The Ryzen 9 5950X features 16 cores while the Threadripper flagship, the 3990X boasts an insane core count of 64, the same as the Epyc Rome parts. This means that, at any given price point, AMD can deliver more cores, more threads, and therefore, better multi-threaded performance, than Intel can, even after a number of price cuts.
What is an AMD CCD and CCX
These two functional units lie at the heart of AMD’s modular approach to Ryzen. The basic unit of a Ryzen processor is a CCX or Core Complex, a quad-core/octa-core CPU chiplet with a shared L3 cache. In newer Ryzen 3000 and 5000 parts, the amount of L3 is higher and it’s referred to as “Gamecache.”

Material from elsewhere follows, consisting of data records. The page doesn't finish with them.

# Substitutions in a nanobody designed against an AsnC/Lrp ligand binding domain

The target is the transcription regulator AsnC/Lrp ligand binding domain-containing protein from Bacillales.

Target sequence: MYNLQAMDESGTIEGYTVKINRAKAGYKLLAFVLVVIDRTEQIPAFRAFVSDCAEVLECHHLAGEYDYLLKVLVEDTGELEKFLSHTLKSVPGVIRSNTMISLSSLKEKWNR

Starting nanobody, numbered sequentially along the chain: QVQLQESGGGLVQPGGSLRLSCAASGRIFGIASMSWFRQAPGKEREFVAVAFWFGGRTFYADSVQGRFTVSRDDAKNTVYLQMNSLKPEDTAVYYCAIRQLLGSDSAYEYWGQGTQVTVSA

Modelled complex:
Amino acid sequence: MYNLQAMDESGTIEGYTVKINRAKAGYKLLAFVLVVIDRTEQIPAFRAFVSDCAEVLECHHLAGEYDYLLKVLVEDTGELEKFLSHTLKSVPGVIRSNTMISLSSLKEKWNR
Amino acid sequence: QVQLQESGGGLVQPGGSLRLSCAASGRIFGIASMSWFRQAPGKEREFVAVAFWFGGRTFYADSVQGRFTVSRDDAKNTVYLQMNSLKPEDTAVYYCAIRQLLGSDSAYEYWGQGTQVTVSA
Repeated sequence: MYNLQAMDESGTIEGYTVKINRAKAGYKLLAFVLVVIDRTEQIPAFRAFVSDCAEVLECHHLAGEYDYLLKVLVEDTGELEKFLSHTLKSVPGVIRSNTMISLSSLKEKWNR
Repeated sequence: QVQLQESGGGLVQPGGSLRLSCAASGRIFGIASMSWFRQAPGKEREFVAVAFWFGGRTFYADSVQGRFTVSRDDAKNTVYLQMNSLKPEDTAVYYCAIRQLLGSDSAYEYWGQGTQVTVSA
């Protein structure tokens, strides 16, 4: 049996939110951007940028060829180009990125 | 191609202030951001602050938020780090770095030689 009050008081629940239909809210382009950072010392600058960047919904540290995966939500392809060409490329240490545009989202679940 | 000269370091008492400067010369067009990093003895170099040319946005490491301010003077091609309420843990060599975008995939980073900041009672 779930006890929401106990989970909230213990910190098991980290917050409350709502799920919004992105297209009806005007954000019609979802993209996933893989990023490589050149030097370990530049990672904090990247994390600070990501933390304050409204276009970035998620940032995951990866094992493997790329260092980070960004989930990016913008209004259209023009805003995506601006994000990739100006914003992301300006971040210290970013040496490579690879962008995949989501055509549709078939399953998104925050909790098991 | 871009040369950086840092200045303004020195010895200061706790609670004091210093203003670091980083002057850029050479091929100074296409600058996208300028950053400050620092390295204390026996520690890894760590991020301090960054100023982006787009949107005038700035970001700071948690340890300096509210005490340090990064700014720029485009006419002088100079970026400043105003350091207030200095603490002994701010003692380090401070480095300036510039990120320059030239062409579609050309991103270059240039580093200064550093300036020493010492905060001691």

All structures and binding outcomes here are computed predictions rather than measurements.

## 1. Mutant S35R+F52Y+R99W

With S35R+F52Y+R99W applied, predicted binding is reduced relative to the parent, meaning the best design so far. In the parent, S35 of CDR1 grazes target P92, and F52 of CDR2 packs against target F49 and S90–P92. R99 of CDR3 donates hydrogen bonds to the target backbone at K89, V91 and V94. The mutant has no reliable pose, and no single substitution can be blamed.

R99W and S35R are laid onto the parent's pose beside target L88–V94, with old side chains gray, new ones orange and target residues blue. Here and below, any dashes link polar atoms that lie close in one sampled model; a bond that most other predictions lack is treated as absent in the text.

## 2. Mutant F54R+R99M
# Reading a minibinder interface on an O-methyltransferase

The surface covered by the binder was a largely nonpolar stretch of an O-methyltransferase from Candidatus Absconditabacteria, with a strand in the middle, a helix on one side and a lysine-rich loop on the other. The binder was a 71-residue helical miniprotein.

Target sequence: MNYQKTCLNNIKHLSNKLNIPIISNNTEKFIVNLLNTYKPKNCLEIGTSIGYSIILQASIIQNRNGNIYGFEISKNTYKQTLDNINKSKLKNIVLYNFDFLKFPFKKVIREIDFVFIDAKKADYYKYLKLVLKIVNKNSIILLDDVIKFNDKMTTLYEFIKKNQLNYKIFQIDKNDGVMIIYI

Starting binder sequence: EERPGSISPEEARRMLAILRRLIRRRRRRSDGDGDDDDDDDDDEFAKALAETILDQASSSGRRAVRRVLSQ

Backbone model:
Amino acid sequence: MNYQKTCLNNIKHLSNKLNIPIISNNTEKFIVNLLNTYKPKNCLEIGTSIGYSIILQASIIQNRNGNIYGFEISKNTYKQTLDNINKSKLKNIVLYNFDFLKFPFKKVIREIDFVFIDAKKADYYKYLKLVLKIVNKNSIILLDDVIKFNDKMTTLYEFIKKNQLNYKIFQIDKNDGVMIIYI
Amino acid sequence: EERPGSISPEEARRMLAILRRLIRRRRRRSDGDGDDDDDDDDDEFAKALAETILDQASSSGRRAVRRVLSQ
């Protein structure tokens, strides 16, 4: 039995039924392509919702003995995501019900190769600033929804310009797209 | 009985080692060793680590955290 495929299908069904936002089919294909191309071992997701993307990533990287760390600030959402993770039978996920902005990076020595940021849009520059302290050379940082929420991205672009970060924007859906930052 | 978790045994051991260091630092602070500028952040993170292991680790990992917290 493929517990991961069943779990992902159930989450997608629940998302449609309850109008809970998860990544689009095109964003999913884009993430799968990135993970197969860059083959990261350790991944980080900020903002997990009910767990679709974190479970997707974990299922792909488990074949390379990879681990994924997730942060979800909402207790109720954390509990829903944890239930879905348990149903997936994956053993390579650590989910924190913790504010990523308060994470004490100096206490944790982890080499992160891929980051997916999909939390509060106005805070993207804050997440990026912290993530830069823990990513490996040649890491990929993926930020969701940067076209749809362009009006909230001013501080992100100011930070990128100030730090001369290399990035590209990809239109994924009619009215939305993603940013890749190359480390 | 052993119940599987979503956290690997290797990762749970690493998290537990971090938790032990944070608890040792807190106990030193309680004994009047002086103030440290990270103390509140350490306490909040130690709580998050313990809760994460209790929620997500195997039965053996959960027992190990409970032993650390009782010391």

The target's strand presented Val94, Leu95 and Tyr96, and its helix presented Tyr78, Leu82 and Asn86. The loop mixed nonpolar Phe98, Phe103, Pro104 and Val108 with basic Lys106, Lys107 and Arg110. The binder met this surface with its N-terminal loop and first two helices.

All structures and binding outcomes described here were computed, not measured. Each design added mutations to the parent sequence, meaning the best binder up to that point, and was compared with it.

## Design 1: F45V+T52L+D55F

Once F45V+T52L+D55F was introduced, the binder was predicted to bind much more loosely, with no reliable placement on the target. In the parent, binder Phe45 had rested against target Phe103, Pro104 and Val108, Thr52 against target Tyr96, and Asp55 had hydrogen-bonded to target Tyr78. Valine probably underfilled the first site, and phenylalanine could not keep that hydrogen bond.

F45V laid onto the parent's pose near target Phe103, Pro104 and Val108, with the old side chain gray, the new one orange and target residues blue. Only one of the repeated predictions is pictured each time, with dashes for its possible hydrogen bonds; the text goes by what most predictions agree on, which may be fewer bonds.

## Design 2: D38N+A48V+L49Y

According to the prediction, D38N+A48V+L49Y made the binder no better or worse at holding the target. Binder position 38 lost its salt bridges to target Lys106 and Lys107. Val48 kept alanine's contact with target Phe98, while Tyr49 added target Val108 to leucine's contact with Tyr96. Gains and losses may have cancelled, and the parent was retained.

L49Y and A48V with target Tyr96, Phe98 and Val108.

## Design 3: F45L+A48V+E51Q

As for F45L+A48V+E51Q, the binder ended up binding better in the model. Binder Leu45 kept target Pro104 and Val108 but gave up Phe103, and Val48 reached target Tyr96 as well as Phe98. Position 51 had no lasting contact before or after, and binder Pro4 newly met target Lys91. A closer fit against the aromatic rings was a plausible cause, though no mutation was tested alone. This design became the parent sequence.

There are pros and cons to having the CCX be Ryzen’s basic functional unit. A negative is that the baseline cost of manufacturing can be somewhat on the high end since AMD needs to pay up for a minimum of four cores. However, this is offset by the fact that Team Red salvages partially functional CCXs with, say, two or three functional cores, to create different SKUs. For example, the Ryzen 5 5600X features two CCXs/CCDs, each of which has one core disabled, for a total of 6 functional cores.
However, while CCXs are the basic unit of silicon dabbed, at an architectural level, a CCD or Core Chiplet Die is your lowest level of abstraction. A CCD consists of two CCXs paired together using the Infinity Fabric Interconnect. All Ryzen parts, even quad-core parts, ship with at least one CCD. They just have a differing number of cores disabled per CCX.
Changes with Zen 3: Vermeer and Milan
With the Zen 3 based Ryzen 5000 and Milan processors, AMD aims to discard the concept of two CCXs in a CCD. Instead, we’re getting an 8-core CCD (or CCX) with access to the entire 32MB of cache on the die. That means lower core-to-core latency, more cache for each more on the CCD, and wider cache bandwidth. These factors should bring a major performance gain in gaming workloads, as we saw in our review.
AMD used a bi-directional ring-bus with the Zen 3 CCDs, allowing the transfer of up to 32 bytes of data per cycle, further boosting the bandwidth and reducing latency. The impact is most evident in inter-core bandwidth as we saw in our review.
Team Red is planning to use 16-core CCDs with Zen 4c to design 128-core processors in the form of Bergamo for the cloud market. The mainstream Ryzen and Epyc processors should continue to use the 8-core CCD for the next couple of generations.
Intel’s Monolithic Design and the Future
Keeping the concept of CCDs and CCXs in mind, it’s a lot easier to see the biggest benefit of a chiplet design: scaling. Intel uses what’s called a monolithic approach to CPU design. Every CPU it makes has a discrete design, with a certain number of cores. When manufacturing takes place, all cores in a particular design need to be fully functional. Intel simply throws away partially functional parts. For smaller dual and quad-core processors, this makes a lot of sense: it costs less to manufacture a dual-core processor.
However, since silicon yields are never 100 percent, costs increase exponentially with larger designs. When you get to 10 cores and more, it’s virtually guaranteed that for every functional CPU, Intel discards at least one defective part: keep in mind, only one core needs to be non-functional for the part to be scrapped. In practice, this means that parts in Intel’s Xeon HPC lineup exceed five figures. It also means that there’s an upper limit to the number of cores Intel can viably implement in a single design: Xeon presently tops out at around 40 cores while AMD offers as many as 64 cores with Epyc Rome.
With Sapphire Rapids-SP, Intel is using a chiplet based (tiled) design with four 20-core dies (two disabled on each). This pushes up the overall core count to 56. You can expect a similar design with future Xeons (Granite and Emerald Rapids), and soon with the consumer-class Core processors (starting with the 14th Gen Meteor Lake) as well. Meteor Lake, Granite Rapids, and Emerald Rapids are all going to use advanced packaging technologies including the use of chiplets/tiles as well as 3D stacking or Foveros. To conclude, Intel has finally started to shift to a chiplet-based design as well.